He joins a prestigious, 153-year-old international organization dedicated to advancing aerospace and aviation.
Photo of David Culbertson at the Flight Test Facility
David Culbertson brings broad experience to his role as manager of Lincoln Laboratory’s Flight Test Facility. Photo: Glen Cooper

David Culbertson, currently the manager of Lincoln Laboratory's Flight Test Facility, believes his recent induction as a Fellow of the Royal Aeronautical Society (RAeS) is the result of his "collective experience contributing to aviation as part of the military, academia, and industry." The RAeS was founded in 1866 as a British organization for "the advancement of Aerial Navigation and for Observations in Aerology connected therewith." The society has since grown to be a global community of 22,500 members working in diverse disciplines within aerospace.

Culbertson's career in aviation has been decidedly varied. In his 20 years of military service, he was a U.S. Navy fighter pilot, experimental test pilot, flight instructor, and program manager. During those years, he completed a master's degree in aviation systems from the University of Tennessee. In 2003, he transitioned to academia, serving as an assistant professor at Embry-Riddle Aeronautical University, first as full-time faculty member and from 2005 until now as a part-time adjunct professor, teaching a master's level course in aerodynamics.

His career moved to the commercial sector in 2005 when he began working as a senior test pilot, lead engineer, and Patuxent River, Maryland, site manager for Calspan Corporation, a New York–based firm that provides engineering and testing for the aerospace and automotive industries. In 2010, he was promoted to chief test pilot, responsible for the training, standardization, and safety of 10 engineering test pilots conducting flight-test training and high risk flight research in eight experimental aircraft around the globe.
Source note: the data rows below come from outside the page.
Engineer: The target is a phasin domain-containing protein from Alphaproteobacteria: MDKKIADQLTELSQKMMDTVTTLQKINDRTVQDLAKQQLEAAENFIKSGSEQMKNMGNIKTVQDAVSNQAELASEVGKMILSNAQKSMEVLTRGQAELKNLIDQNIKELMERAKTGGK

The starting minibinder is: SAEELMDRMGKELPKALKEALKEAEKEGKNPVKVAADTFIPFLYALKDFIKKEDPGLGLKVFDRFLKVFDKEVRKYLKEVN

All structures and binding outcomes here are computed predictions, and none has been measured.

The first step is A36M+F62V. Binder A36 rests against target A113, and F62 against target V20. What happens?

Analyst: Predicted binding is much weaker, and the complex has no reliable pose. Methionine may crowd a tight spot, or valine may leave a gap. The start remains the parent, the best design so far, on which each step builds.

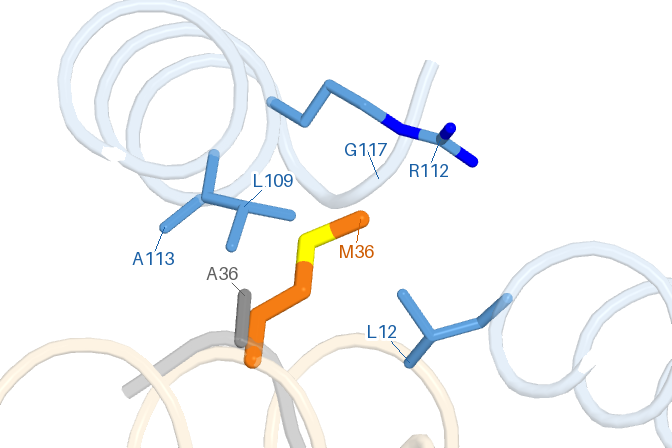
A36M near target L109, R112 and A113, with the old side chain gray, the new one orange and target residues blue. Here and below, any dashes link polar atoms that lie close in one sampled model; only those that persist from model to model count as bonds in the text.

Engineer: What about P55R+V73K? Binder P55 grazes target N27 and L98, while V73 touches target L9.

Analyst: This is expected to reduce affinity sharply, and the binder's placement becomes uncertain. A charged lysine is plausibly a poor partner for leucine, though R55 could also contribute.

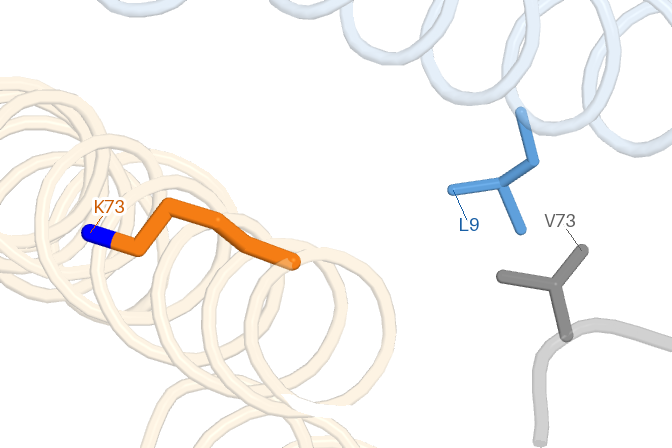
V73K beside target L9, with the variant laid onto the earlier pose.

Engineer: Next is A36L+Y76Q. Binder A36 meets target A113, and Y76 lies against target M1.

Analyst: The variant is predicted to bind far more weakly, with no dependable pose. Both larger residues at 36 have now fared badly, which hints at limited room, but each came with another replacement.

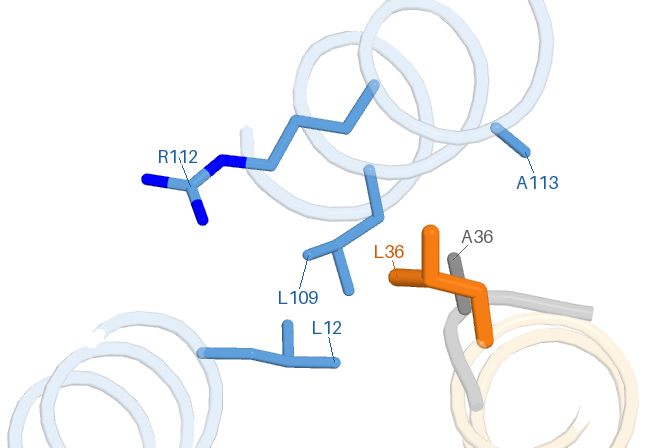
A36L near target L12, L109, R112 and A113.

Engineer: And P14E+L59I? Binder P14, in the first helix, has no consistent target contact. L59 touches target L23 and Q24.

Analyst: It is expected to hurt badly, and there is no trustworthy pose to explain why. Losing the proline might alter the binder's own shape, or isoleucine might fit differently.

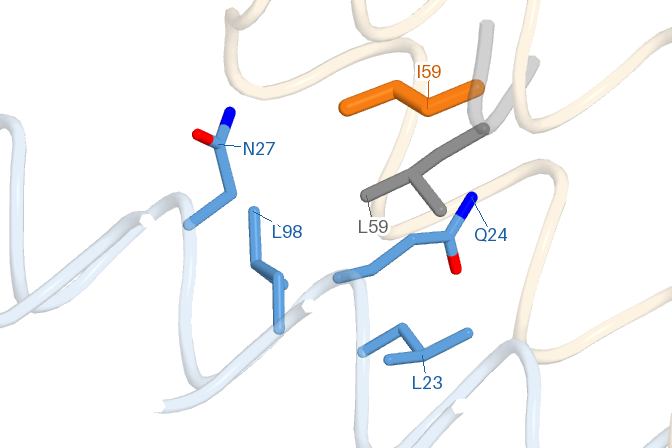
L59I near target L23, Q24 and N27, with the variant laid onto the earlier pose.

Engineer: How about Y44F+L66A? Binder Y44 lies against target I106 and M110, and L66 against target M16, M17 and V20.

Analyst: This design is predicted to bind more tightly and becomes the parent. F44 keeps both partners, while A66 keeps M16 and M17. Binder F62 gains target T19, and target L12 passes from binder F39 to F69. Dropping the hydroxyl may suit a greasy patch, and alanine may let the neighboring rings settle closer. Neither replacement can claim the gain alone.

Culbertson is the only pilot in the world to have conducted probe-and-drogue aerial refueling in a modified commercial aircraft. The U.S Navy and many NATO air force aircraft use this aerial refueling method in which the receiving aircraft must precisely maneuver behind the tanker aircraft so that the extended fuel probe connects into the tanker aircraft's trailing fuel line that is attached to its funnel-shaped drogue basket.

During a career spanning more than 35 years, Culbertson has racked up nearly 8,000 flight hours in more than 60 different aircraft — fighters, trainers, transport, helicopters, warbirds, seaplanes, general aviation aircraft, gliders, and highly modified experimental aircraft. More than half of his flight time has been dedicated to training a generation of test pilots and flight test engineers in U.S. Navy aircraft and Calspan's experimental aircraft.

In 2018, Culbertson joined Lincoln Laboratory to direct operations at its Flight Test Facility, which supports R&D into airborne communications and imaging systems. His experience with customized aircraft is valuable background for managing the modifications to and maintenance of Lincoln Laboratory's fleet of airplanes, most of which are adapted on demand to accommodate the flight tests for unique prototype systems.

"I am very honored to be an integral MIT Lincoln Laboratory team member and leading the Flight Test Facility. I feel excited to come to work every day with vibrant, highly intelligent, and mission-motivated professionals," Culbertson said of his move to the Laboratory.

Culbertson, who had attended lectures presented by the RAeS, said he was looking simply for membership in the RAeS as a way to connect with colleagues and to stay current in aerospace. He contacted an acquaintance and RAeS member for information on joining; this member offered to sponsor Culbertson for membership. The membership committee not only accepted Culbertson's application, but they determined that such a diverse professional involvement in aviation met all their requirements for elite membership as a Fellow. One might say that Culbertson took a direct flight to the RAeS heights.